Entries shown:
════════════════
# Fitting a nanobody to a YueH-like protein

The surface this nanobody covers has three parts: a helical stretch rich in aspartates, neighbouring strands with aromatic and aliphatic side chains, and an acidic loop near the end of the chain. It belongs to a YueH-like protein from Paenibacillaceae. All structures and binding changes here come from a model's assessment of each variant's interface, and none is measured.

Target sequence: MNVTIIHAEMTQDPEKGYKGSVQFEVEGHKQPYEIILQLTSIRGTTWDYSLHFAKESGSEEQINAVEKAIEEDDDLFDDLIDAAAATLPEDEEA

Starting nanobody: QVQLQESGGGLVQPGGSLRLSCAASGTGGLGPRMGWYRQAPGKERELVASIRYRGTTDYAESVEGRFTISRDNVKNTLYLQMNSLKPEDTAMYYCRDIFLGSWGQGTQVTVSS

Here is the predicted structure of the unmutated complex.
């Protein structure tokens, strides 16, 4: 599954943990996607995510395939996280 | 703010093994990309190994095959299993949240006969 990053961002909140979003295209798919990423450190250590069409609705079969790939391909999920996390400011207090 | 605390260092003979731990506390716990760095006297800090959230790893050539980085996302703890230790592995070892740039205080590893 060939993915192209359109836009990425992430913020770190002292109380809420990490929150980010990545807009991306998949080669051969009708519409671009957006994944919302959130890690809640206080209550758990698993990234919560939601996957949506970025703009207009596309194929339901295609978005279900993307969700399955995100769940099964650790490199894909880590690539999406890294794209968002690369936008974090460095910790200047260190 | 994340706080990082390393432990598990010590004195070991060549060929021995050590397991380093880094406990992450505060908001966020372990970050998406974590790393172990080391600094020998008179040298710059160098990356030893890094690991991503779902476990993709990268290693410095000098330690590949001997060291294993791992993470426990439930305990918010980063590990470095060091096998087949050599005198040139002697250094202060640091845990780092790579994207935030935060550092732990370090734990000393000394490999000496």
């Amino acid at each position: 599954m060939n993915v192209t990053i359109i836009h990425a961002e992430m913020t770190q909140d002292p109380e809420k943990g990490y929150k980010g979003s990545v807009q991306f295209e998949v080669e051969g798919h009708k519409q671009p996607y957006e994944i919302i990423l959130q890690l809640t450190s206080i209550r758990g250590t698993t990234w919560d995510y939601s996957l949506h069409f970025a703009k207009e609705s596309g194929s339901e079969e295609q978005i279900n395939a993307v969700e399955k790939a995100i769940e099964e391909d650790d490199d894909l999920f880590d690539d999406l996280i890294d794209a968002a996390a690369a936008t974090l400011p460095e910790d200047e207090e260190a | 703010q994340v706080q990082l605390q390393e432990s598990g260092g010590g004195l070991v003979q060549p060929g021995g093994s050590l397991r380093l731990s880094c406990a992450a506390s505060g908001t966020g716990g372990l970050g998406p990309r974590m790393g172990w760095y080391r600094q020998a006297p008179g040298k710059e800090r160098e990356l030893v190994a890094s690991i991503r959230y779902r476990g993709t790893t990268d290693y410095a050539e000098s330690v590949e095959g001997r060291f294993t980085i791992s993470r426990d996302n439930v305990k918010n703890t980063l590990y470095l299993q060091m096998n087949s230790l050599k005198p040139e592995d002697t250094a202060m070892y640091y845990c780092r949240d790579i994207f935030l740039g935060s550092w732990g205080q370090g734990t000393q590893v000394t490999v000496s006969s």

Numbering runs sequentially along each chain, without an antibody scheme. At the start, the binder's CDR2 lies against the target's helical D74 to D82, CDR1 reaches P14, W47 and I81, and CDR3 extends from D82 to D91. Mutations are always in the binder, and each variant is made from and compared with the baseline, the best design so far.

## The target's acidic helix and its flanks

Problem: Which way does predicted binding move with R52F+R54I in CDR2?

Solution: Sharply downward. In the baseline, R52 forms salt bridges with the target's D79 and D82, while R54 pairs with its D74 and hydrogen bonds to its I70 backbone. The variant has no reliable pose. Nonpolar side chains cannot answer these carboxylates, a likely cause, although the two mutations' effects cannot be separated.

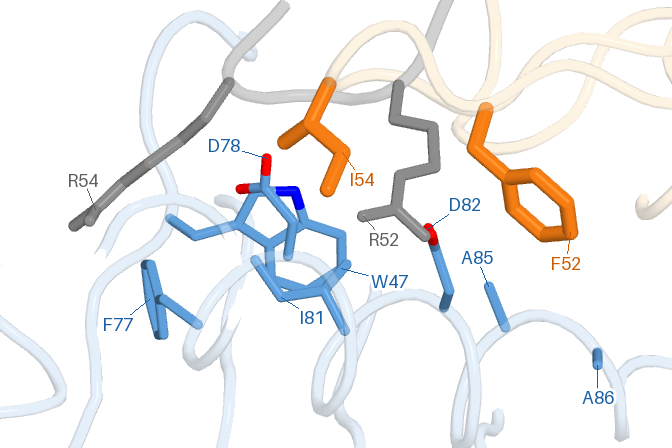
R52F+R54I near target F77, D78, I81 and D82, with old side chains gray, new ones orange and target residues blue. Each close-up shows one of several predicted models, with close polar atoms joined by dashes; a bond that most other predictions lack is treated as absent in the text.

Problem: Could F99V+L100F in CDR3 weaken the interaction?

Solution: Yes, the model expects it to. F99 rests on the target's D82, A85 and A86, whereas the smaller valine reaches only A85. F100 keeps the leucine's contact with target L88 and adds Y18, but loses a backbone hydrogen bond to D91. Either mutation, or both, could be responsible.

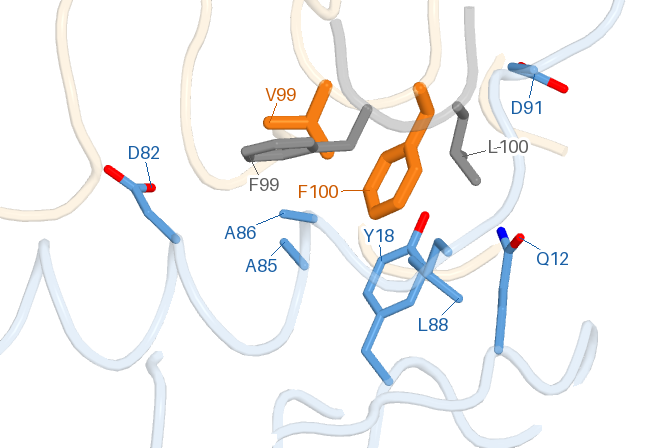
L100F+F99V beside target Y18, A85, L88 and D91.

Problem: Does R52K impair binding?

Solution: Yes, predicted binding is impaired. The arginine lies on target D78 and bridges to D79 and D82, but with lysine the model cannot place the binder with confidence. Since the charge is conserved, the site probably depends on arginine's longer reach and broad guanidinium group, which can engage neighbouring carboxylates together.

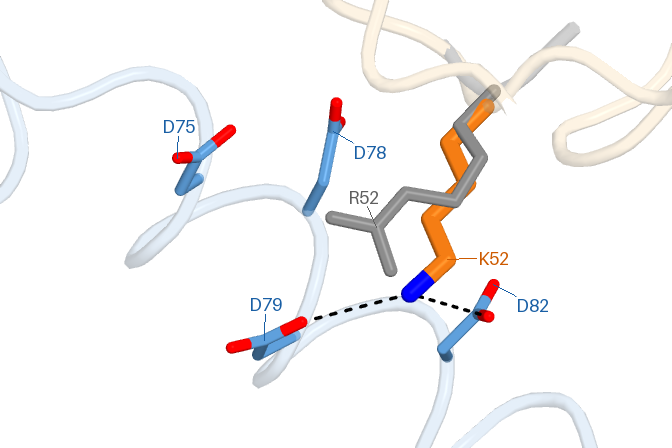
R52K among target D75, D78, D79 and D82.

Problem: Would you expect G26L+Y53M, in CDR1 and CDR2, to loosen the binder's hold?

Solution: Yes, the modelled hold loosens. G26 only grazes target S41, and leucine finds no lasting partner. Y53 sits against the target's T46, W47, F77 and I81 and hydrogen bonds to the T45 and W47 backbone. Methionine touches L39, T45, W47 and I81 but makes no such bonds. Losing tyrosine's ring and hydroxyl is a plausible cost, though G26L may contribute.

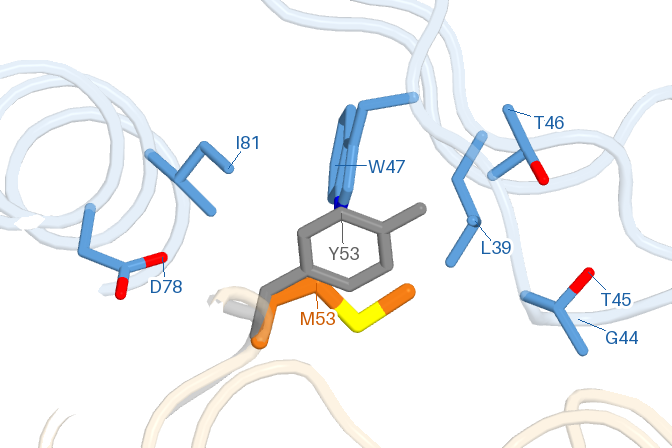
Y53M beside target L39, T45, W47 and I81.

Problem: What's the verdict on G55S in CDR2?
════════════════
Exercise objective: An exact transcription is needed, covering the line with "Problem: Could F99V+L100F" and every line after it to the end of the entries, but not the pictures.

Task response:
Problem: Could F99V+L100F in CDR3 weaken the interaction?

Solution: Yes, the model expects it to. F99 rests on the target's D82, A85 and A86, whereas the smaller valine reaches only A85. F100 keeps the leucine's contact with target L88 and adds Y18, but loses a backbone hydrogen bond to D91. Either mutation, or both, could be responsible.

L100F+F99V beside target Y18, A85, L88 and D91.

Problem: Does R52K impair binding?

Solution: Yes, predicted binding is impaired. The arginine lies on target D78 and bridges to D79 and D82, but with lysine the model cannot place the binder with confidence. Since the charge is conserved, the site probably depends on arginine's longer reach and broad guanidinium group, which can engage neighbouring carboxylates together.

R52K among target D75, D78, D79 and D82.

Problem: Would you expect G26L+Y53M, in CDR1 and CDR2, to loosen the binder's hold?

Solution: Yes, the modelled hold loosens. G26 only grazes target S41, and leucine finds no lasting partner. Y53 sits against the target's T46, W47, F77 and I81 and hydrogen bonds to the T45 and W47 backbone. Methionine touches L39, T45, W47 and I81 but makes no such bonds. Losing tyrosine's ring and hydroxyl is a plausible cost, though G26L may contribute.

Y53M beside target L39, T45, W47 and I81.

Problem: What's the verdict on G55S in CDR2?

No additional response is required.